Records drawn from a dataset:

╔══

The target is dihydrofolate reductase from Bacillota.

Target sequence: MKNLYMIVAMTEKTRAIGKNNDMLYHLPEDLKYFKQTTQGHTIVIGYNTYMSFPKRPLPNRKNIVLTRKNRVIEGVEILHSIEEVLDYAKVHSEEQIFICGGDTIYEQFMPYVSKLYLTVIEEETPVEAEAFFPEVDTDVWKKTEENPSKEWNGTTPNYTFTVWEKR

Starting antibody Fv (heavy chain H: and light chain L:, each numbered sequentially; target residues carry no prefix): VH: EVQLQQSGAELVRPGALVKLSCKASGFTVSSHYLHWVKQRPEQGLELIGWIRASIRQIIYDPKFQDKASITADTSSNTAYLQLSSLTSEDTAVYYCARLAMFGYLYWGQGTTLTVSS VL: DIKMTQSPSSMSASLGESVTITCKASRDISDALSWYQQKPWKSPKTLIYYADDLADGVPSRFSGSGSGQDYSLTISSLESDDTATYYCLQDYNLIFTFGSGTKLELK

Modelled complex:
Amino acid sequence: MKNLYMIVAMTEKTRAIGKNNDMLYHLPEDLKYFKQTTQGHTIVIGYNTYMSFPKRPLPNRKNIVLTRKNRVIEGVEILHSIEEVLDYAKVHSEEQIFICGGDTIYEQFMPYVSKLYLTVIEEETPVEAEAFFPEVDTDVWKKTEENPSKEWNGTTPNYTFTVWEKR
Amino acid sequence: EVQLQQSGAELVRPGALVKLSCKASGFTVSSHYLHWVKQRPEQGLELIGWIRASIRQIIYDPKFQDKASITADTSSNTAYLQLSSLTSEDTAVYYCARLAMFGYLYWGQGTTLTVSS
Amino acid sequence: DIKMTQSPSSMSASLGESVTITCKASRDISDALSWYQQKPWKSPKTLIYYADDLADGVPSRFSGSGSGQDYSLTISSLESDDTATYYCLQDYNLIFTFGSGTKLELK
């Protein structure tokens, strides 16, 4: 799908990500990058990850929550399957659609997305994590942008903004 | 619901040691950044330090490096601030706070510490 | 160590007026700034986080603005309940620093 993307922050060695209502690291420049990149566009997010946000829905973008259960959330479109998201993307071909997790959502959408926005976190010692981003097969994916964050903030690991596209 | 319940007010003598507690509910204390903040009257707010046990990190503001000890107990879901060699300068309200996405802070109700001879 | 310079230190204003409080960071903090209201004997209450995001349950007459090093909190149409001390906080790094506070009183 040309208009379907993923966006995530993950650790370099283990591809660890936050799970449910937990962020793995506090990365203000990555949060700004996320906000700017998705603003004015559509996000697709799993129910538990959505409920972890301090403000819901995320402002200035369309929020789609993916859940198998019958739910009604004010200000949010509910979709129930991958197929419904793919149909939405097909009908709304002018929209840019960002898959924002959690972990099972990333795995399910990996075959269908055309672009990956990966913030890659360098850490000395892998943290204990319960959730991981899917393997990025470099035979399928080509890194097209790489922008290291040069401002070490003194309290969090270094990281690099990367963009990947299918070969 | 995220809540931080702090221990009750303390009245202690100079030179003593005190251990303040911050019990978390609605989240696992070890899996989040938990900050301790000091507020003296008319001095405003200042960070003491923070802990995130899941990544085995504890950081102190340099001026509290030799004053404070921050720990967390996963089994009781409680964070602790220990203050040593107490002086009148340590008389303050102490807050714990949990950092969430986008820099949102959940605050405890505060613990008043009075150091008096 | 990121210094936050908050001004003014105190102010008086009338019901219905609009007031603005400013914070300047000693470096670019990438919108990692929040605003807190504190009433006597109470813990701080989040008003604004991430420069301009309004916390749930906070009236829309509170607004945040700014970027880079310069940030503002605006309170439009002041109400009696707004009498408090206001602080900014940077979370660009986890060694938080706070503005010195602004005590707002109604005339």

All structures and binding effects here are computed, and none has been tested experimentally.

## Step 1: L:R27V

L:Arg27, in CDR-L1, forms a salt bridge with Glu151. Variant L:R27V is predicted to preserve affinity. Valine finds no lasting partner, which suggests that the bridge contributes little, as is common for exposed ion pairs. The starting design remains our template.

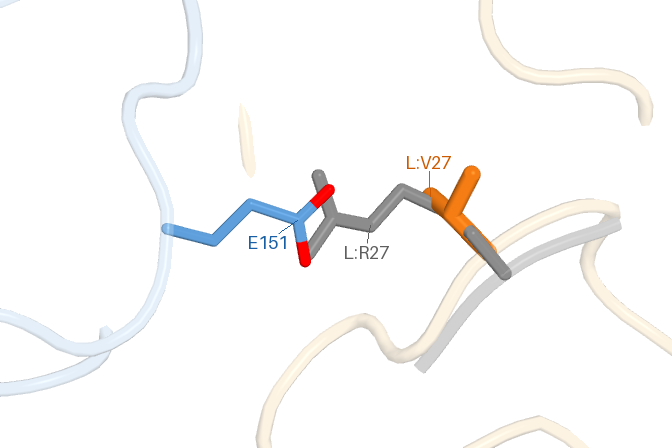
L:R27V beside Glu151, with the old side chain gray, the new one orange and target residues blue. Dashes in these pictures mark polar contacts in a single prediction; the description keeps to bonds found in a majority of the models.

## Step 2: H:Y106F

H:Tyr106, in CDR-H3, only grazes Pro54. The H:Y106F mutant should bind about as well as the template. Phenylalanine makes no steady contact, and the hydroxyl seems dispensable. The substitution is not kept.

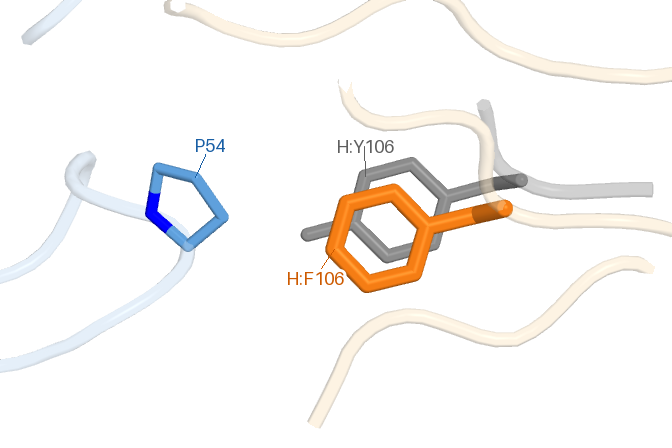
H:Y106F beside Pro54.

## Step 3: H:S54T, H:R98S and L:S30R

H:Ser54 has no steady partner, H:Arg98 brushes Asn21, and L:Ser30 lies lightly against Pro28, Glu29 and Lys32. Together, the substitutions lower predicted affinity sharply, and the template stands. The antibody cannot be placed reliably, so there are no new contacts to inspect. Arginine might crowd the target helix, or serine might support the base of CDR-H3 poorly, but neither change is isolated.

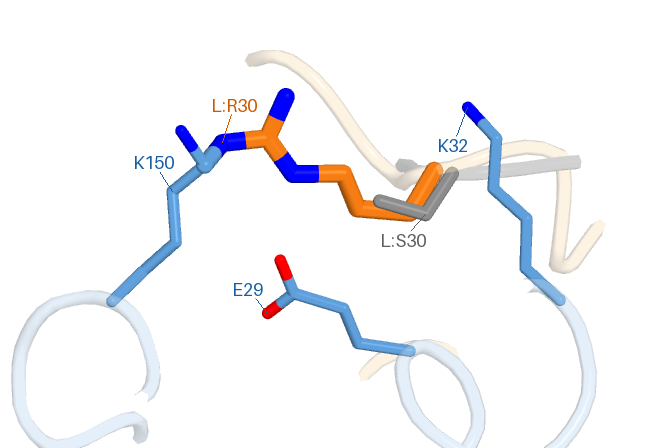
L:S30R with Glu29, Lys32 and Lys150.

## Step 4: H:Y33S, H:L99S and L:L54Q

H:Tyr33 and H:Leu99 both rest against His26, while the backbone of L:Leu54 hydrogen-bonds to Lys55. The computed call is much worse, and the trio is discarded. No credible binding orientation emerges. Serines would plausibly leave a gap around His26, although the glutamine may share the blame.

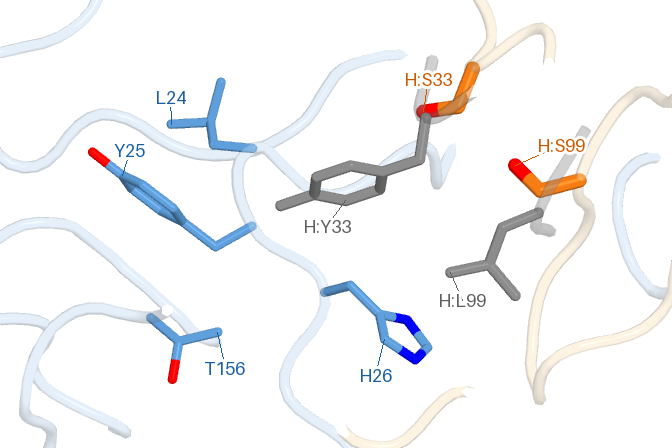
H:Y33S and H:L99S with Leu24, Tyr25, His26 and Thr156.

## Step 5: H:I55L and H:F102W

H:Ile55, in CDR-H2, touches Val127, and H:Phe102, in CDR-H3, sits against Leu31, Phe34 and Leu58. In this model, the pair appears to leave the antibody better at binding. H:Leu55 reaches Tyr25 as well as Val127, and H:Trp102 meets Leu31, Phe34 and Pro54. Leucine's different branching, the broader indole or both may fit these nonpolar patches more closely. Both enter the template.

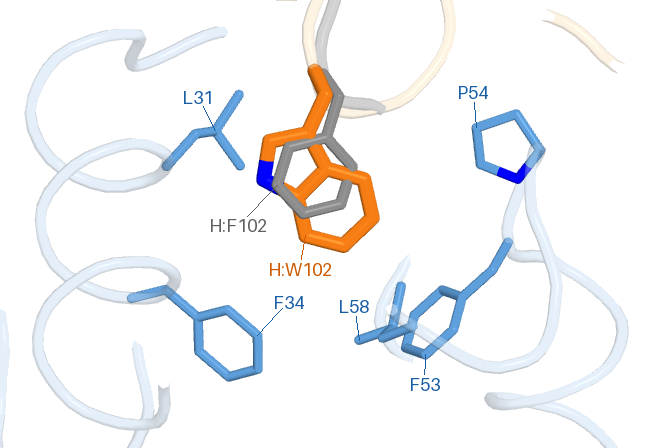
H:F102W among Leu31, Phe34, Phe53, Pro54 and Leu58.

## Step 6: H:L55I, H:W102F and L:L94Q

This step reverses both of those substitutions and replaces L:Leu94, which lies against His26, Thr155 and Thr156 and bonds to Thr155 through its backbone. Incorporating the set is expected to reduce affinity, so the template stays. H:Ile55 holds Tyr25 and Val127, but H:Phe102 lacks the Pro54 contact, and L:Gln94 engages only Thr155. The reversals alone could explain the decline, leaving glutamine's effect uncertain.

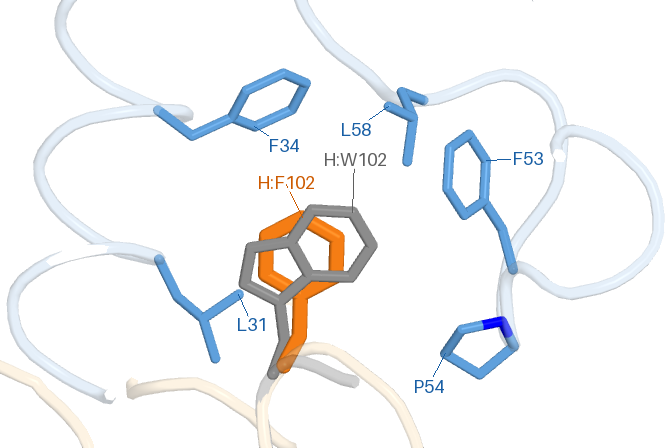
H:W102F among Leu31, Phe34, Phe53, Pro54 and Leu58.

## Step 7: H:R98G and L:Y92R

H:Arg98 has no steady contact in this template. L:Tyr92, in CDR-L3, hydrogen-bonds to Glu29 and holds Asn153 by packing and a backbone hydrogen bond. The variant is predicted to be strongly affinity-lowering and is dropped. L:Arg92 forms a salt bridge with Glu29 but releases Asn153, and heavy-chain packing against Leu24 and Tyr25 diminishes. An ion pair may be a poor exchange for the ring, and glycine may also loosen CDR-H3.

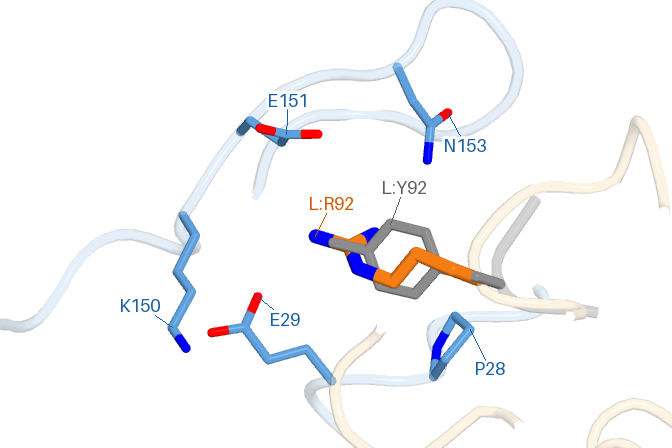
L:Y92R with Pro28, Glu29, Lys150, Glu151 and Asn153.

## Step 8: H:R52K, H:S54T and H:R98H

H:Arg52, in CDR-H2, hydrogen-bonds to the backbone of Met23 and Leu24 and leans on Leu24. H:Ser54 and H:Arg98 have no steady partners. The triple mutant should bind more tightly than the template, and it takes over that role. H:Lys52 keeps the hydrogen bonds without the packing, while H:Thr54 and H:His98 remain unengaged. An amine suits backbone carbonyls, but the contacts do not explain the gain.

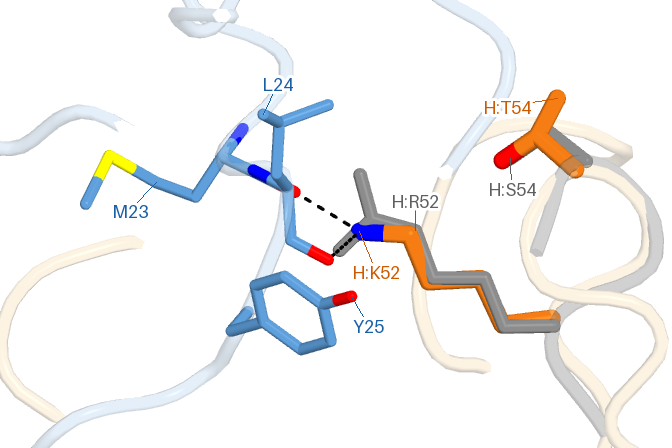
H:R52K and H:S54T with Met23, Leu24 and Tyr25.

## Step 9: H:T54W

╚══

# Your task
Output only the stretch above from the line with "## Step 7: H:R98G and L:Y92R" through the line with "## Step 8: H:R52K, H:S54T and H:R98H", reproduced exactly. Exclude pictures.

# Exercise response
## Step 7: H:R98G and L:Y92R

H:Arg98 has no steady contact in this template. L:Tyr92, in CDR-L3, hydrogen-bonds to Glu29 and holds Asn153 by packing and a backbone hydrogen bond. The variant is predicted to be strongly affinity-lowering and is dropped. L:Arg92 forms a salt bridge with Glu29 but releases Asn153, and heavy-chain packing against Leu24 and Tyr25 diminishes. An ion pair may be a poor exchange for the ring, and glycine may also loosen CDR-H3.

L:Y92R with Pro28, Glu29, Lys150, Glu151 and Asn153.

## Step 8: H:R52K, H:S54T and H:R98H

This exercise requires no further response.